#### Entries provided
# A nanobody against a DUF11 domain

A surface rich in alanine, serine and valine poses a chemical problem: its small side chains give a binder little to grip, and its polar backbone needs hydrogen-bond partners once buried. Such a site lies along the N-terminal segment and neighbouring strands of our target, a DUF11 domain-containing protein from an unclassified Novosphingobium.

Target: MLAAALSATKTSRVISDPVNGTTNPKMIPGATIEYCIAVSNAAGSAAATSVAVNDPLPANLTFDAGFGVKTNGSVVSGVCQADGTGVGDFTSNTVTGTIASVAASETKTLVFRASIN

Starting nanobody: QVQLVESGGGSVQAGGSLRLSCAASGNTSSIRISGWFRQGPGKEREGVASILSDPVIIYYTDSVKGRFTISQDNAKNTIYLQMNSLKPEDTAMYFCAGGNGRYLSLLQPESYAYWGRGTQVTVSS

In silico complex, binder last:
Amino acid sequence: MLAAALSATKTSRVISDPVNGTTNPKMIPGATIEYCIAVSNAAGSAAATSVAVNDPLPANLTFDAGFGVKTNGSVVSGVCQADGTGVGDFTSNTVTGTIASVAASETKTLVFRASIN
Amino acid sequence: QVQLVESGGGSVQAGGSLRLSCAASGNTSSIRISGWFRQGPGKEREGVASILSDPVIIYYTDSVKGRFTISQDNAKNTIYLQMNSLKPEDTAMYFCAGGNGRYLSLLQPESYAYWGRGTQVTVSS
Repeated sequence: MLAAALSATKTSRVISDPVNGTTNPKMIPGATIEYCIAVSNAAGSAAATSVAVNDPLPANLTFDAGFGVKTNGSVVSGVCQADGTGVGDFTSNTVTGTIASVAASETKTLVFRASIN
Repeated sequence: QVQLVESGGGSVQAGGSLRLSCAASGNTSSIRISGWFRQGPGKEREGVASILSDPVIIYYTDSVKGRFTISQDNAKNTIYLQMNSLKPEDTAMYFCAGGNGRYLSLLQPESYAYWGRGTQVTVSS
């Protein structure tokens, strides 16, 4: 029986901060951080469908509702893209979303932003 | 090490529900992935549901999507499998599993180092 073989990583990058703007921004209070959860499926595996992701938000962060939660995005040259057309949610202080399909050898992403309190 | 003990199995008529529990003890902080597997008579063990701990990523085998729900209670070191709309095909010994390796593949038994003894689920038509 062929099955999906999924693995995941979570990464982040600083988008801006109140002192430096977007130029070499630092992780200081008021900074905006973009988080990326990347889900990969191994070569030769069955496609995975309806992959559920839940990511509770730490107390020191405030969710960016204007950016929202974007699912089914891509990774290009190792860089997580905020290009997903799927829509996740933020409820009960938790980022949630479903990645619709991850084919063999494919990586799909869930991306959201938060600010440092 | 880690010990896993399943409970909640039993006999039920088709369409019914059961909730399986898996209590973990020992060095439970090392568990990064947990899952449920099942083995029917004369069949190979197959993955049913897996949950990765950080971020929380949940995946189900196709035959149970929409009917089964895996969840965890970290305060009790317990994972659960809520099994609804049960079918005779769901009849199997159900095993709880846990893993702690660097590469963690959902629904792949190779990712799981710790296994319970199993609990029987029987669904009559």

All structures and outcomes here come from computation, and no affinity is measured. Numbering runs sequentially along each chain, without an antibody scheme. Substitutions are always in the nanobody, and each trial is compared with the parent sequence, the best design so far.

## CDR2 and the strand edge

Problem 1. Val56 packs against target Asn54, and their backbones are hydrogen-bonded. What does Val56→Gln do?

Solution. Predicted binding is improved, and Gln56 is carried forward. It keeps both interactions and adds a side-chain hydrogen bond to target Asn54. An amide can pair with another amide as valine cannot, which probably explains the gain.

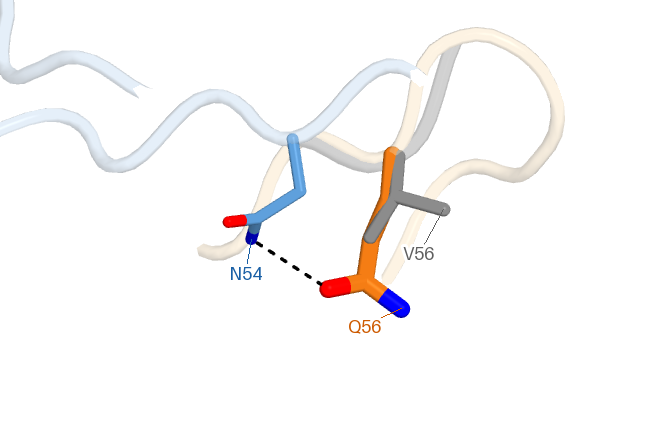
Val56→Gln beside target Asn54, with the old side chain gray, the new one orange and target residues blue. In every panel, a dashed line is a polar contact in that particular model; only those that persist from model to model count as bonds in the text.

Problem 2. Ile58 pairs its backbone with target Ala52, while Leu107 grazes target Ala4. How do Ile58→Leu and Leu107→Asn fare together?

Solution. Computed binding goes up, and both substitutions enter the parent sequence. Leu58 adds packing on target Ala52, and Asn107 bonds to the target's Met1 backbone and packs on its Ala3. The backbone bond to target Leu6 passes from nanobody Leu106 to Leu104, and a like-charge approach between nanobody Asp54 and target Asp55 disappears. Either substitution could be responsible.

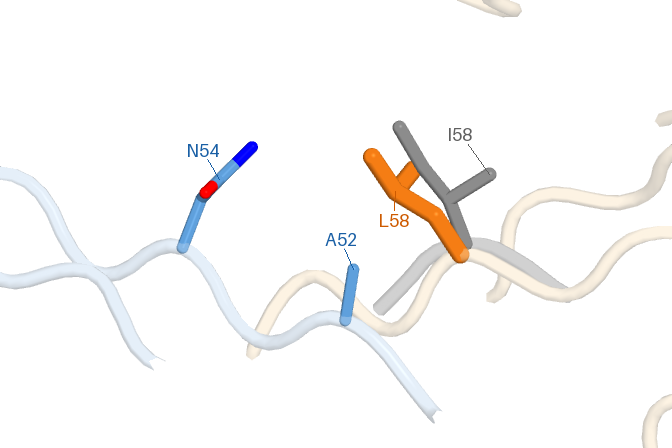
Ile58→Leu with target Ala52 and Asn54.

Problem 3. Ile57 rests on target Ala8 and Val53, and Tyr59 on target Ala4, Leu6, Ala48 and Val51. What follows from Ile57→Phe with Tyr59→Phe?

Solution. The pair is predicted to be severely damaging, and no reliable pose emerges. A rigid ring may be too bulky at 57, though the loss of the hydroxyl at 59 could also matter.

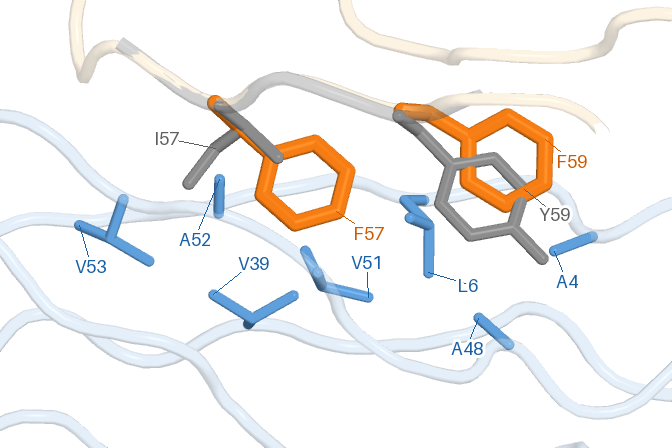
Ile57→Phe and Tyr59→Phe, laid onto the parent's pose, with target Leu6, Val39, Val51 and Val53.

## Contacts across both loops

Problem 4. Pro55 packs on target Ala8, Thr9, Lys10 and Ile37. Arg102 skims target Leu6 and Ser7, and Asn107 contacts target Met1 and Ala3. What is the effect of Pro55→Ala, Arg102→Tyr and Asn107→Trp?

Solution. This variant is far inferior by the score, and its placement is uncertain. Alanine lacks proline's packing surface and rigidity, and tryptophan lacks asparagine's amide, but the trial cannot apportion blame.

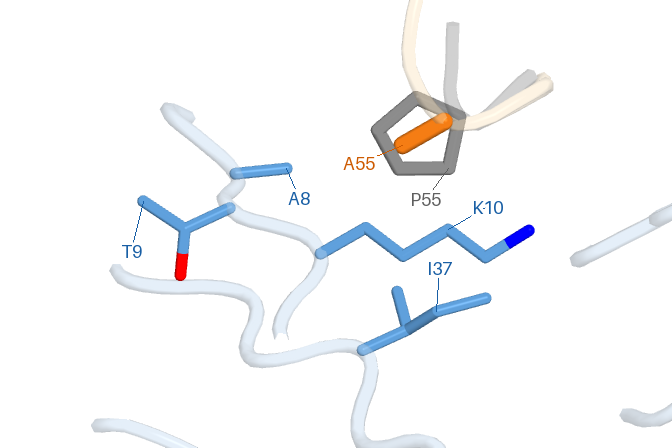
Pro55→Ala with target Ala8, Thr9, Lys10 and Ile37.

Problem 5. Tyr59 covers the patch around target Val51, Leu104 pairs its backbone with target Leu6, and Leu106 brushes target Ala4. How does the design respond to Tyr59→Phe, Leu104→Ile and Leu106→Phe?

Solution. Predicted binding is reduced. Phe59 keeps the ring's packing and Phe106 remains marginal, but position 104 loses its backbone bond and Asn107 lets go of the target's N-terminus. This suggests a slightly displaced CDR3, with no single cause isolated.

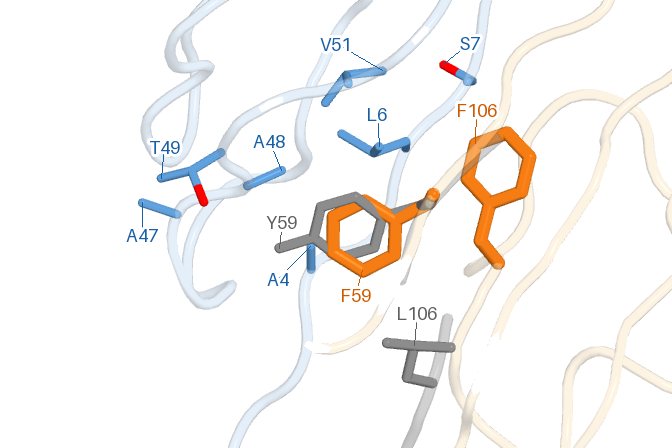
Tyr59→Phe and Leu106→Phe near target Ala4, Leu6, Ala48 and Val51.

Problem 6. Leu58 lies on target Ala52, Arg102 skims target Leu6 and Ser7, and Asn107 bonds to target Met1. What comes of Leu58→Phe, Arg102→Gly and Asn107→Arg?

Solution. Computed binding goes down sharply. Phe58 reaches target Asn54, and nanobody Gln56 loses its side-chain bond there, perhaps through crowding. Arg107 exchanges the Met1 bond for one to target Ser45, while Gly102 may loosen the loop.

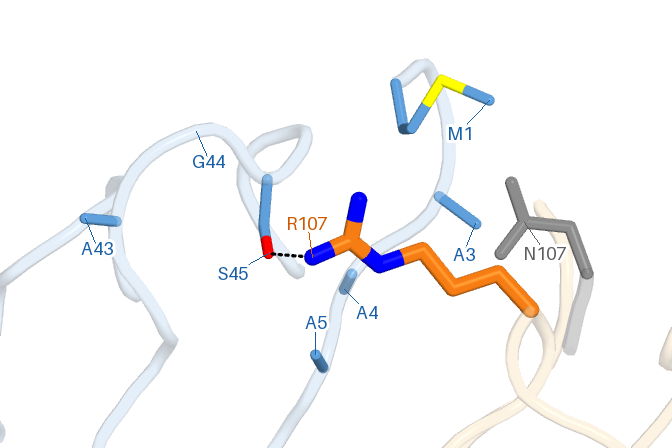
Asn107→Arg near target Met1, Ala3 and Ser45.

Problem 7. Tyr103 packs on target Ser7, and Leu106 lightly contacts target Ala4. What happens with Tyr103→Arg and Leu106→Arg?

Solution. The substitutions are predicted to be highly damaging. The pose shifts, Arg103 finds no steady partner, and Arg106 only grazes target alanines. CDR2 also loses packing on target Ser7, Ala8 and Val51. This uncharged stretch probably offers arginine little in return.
########
Exercise directions:
Read through the records above and copy the lines that contain "polar".

Solution for this exercise:
A surface rich in alanine, serine and valine poses a chemical problem: its small side chains give a binder little to grip, and its polar backbone needs hydrogen-bond partners once buried. Such a site lies along the N-terminal segment and neighbouring strands of our target, a DUF11 domain-containing protein from an unclassified Novosphingobium.
Val56→Gln beside target Asn54, with the old side chain gray, the new one orange and target residues blue. In every panel, a dashed line is a polar contact in that particular model; only those that persist from model to model count as bonds in the text.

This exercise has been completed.